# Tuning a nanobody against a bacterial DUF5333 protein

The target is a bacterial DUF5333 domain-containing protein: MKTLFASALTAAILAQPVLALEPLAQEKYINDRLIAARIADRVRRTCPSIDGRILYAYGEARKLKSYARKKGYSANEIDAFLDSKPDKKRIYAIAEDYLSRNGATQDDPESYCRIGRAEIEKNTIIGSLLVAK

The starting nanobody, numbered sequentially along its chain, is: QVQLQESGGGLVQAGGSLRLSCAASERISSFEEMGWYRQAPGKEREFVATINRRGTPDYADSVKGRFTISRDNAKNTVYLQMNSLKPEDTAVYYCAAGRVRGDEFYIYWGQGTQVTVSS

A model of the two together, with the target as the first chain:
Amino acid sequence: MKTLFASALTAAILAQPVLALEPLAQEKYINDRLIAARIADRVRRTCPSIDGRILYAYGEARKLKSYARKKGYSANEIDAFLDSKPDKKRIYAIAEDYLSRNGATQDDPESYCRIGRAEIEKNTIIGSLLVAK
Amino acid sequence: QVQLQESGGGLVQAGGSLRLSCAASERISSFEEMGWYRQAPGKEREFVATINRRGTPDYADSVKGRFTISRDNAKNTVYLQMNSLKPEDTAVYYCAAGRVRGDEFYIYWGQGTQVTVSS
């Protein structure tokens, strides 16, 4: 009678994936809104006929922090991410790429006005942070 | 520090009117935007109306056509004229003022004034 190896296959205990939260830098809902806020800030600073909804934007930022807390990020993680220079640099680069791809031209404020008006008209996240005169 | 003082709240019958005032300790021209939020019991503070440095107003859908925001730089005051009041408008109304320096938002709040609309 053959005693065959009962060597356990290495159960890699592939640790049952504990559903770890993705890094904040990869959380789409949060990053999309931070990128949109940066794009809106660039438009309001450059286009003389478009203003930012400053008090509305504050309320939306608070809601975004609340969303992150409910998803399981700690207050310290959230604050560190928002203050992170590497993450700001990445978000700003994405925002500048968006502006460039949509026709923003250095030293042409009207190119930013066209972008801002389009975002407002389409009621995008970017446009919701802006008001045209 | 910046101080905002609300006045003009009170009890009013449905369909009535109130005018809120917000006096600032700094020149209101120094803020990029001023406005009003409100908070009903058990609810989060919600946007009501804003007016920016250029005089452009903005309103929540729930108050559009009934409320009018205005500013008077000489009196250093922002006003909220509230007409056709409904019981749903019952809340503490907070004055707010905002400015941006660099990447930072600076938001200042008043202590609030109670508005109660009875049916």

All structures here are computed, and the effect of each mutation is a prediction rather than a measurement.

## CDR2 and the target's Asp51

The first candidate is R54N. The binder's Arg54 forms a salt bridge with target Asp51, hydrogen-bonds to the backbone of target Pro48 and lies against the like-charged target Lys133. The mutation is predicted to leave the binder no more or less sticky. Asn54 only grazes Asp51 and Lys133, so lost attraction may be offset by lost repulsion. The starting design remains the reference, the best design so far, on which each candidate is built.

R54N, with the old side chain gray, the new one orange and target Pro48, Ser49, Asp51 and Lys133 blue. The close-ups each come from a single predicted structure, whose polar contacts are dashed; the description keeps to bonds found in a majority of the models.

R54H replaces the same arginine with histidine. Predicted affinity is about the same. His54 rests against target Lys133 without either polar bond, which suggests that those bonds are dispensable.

#### Your assignment
Return a faithful copy of all the records above.

#### Response area
# Tuning a nanobody against a bacterial DUF5333 protein

The target is a bacterial DUF5333 domain-containing protein: MKTLFASALTAAILAQPVLALEPLAQEKYINDRLIAARIADRVRRTCPSIDGRILYAYGEARKLKSYARKKGYSANEIDAFLDSKPDKKRIYAIAEDYLSRNGATQDDPESYCRIGRAEIEKNTIIGSLLVAK

The starting nanobody, numbered sequentially along its chain, is: QVQLQESGGGLVQAGGSLRLSCAASERISSFEEMGWYRQAPGKEREFVATINRRGTPDYADSVKGRFTISRDNAKNTVYLQMNSLKPEDTAVYYCAAGRVRGDEFYIYWGQGTQVTVSS

A model of the two together, with the target as the first chain:
Amino acid sequence: MKTLFASALTAAILAQPVLALEPLAQEKYINDRLIAARIADRVRRTCPSIDGRILYAYGEARKLKSYARKKGYSANEIDAFLDSKPDKKRIYAIAEDYLSRNGATQDDPESYCRIGRAEIEKNTIIGSLLVAK
Amino acid sequence: QVQLQESGGGLVQAGGSLRLSCAASERISSFEEMGWYRQAPGKEREFVATINRRGTPDYADSVKGRFTISRDNAKNTVYLQMNSLKPEDTAVYYCAAGRVRGDEFYIYWGQGTQVTVSS
């Protein structure tokens, strides 16, 4: 009678994936809104006929922090991410790429006005942070 | 520090009117935007109306056509004229003022004034 190896296959205990939260830098809902806020800030600073909804934007930022807390990020993680220079640099680069791809031209404020008006008209996240005169 | 003082709240019958005032300790021209939020019991503070440095107003859908925001730089005051009041408008109304320096938002709040609309 053959005693065959009962060597356990290495159960890699592939640790049952504990559903770890993705890094904040990869959380789409949060990053999309931070990128949109940066794009809106660039438009309001450059286009003389478009203003930012400053008090509305504050309320939306608070809601975004609340969303992150409910998803399981700690207050310290959230604050560190928002203050992170590497993450700001990445978000700003994405925002500048968006502006460039949509026709923003250095030293042409009207190119930013066209972008801002389009975002407002389409009621995008970017446009919701802006008001045209 | 910046101080905002609300006045003009009170009890009013449905369909009535109130005018809120917000006096600032700094020149209101120094803020990029001023406005009003409100908070009903058990609810989060919600946007009501804003007016920016250029005089452009903005309103929540729930108050559009009934409320009018205005500013008077000489009196250093922002006003909220509230007409056709409904019981749903019952809340503490907070004055707010905002400015941006660099990447930072600076938001200042008043202590609030109670508005109660009875049916």

All structures here are computed, and the effect of each mutation is a prediction rather than a measurement.

## CDR2 and the target's Asp51

The first candidate is R54N. The binder's Arg54 forms a salt bridge with target Asp51, hydrogen-bonds to the backbone of target Pro48 and lies against the like-charged target Lys133. The mutation is predicted to leave the binder no more or less sticky. Asn54 only grazes Asp51 and Lys133, so lost attraction may be offset by lost repulsion. The starting design remains the reference, the best design so far, on which each candidate is built.

R54N, with the old side chain gray, the new one orange and target Pro48, Ser49, Asp51 and Lys133 blue. The close-ups each come from a single predicted structure, whose polar contacts are dashed; the description keeps to bonds found in a majority of the models.

R54H replaces the same arginine with histidine. Predicted affinity is about the same. His54 rests against target Lys133 without either polar bond, which suggests that those bonds are dispensable.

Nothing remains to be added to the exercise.